Robert Rodriguez Biography

A short bio with key facts is coming soon. Why soon? Because we are writing it ourselves, not copying it from Wikipedia 🙂

Robert was born Robert Anthony Rodriguez in San Antonio, Texas on June 20, 1968. He started playing around with filming early in his childhood and went on to record high school football games. In high school he met his friend Carlos Gallardo, who would later star as El Mariachi. He went to the University of Texas, where he started doing cartoons that he called Los Hooligans, also the name of his production company later on, that ran in the school’s newspaper. In 1990 he got into UT’s film program, where he made the short film Bedhead on 16mm which earned him awards at film festivals. Robert wanted to learn more about film-making and set out to direct an action movie for the Spanish-language video market. Robert committed himself to medical studies, an adventure chronicled in his book Rebel without a crew, and together with Carlos shot El Mariachi for about $7000. Rather than open the doors and receive video distribution, the film went to win festival awards and was then picked up by Columbia Pictures who funded a quasi re-release of the Film with a larger budget going into its post production. In 2011 the film was even admitted to the Library of Congress for its cultural significance.

Robert Rodriguez while filming "El Mariachi" (circa 1991).

Robert Rodriguez while filming “El Mariachi” (circa 1991).

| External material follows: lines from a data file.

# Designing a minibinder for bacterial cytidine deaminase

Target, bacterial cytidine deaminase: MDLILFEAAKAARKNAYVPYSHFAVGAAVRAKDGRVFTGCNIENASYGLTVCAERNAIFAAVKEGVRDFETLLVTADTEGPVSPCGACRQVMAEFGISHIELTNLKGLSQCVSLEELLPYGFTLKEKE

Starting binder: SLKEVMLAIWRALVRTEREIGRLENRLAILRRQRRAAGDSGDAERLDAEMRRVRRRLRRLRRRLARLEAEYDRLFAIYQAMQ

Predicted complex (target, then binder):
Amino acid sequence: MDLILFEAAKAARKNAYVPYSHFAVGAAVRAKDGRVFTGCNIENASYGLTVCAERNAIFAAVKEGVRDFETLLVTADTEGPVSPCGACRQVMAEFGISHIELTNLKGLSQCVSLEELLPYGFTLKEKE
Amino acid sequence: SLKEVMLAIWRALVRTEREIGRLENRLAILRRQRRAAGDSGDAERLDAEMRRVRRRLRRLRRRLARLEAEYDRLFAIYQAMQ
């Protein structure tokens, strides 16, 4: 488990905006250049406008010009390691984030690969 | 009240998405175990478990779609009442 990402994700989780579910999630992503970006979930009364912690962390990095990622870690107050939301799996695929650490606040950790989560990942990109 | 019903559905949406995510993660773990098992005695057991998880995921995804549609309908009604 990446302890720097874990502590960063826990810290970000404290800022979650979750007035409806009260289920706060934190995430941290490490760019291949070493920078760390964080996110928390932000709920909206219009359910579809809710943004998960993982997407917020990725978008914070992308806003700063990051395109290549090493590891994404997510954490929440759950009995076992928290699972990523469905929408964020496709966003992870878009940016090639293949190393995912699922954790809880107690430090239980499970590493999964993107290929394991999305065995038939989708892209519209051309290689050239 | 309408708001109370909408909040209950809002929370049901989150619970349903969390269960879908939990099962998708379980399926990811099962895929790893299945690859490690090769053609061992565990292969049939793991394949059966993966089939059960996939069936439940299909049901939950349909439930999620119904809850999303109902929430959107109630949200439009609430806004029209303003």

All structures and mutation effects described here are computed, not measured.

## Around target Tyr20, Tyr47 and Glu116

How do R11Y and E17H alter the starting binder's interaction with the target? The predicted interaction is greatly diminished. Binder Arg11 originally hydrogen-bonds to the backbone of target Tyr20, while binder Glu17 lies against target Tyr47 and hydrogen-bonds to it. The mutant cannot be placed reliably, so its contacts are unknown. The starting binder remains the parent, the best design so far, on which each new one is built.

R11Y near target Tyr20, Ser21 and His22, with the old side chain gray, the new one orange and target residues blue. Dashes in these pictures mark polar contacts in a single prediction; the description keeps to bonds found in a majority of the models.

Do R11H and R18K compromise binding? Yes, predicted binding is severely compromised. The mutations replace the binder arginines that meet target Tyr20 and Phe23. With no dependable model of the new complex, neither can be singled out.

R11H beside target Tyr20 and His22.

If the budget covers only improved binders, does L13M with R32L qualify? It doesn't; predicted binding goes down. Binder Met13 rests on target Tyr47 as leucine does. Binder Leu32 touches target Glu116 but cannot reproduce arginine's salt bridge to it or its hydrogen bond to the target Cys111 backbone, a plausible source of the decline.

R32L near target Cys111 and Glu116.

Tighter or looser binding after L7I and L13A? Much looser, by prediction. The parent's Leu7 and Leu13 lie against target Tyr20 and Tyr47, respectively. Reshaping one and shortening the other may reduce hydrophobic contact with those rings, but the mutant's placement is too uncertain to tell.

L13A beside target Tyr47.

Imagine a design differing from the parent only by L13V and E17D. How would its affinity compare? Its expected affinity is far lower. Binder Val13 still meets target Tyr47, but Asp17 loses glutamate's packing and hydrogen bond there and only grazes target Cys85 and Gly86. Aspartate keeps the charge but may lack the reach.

In 1995 Robert made Desperado, a big budget reimagining of El Mariachi for Columbia Pictures / Sony. And he started working on From Dusk Till Dawn with his new friend Quentin Tarantino, who he met at the Toronto Film Festival where the latter was promoting Reservoir Dogs. In 1998 he made The Faculty, his take at a teenie horror movie. Along with the 1994 Rebel Highway installment Roadracers, Rodriguez ignited the careers of Salma Hayek, Danny Trejo, George Clooney and others.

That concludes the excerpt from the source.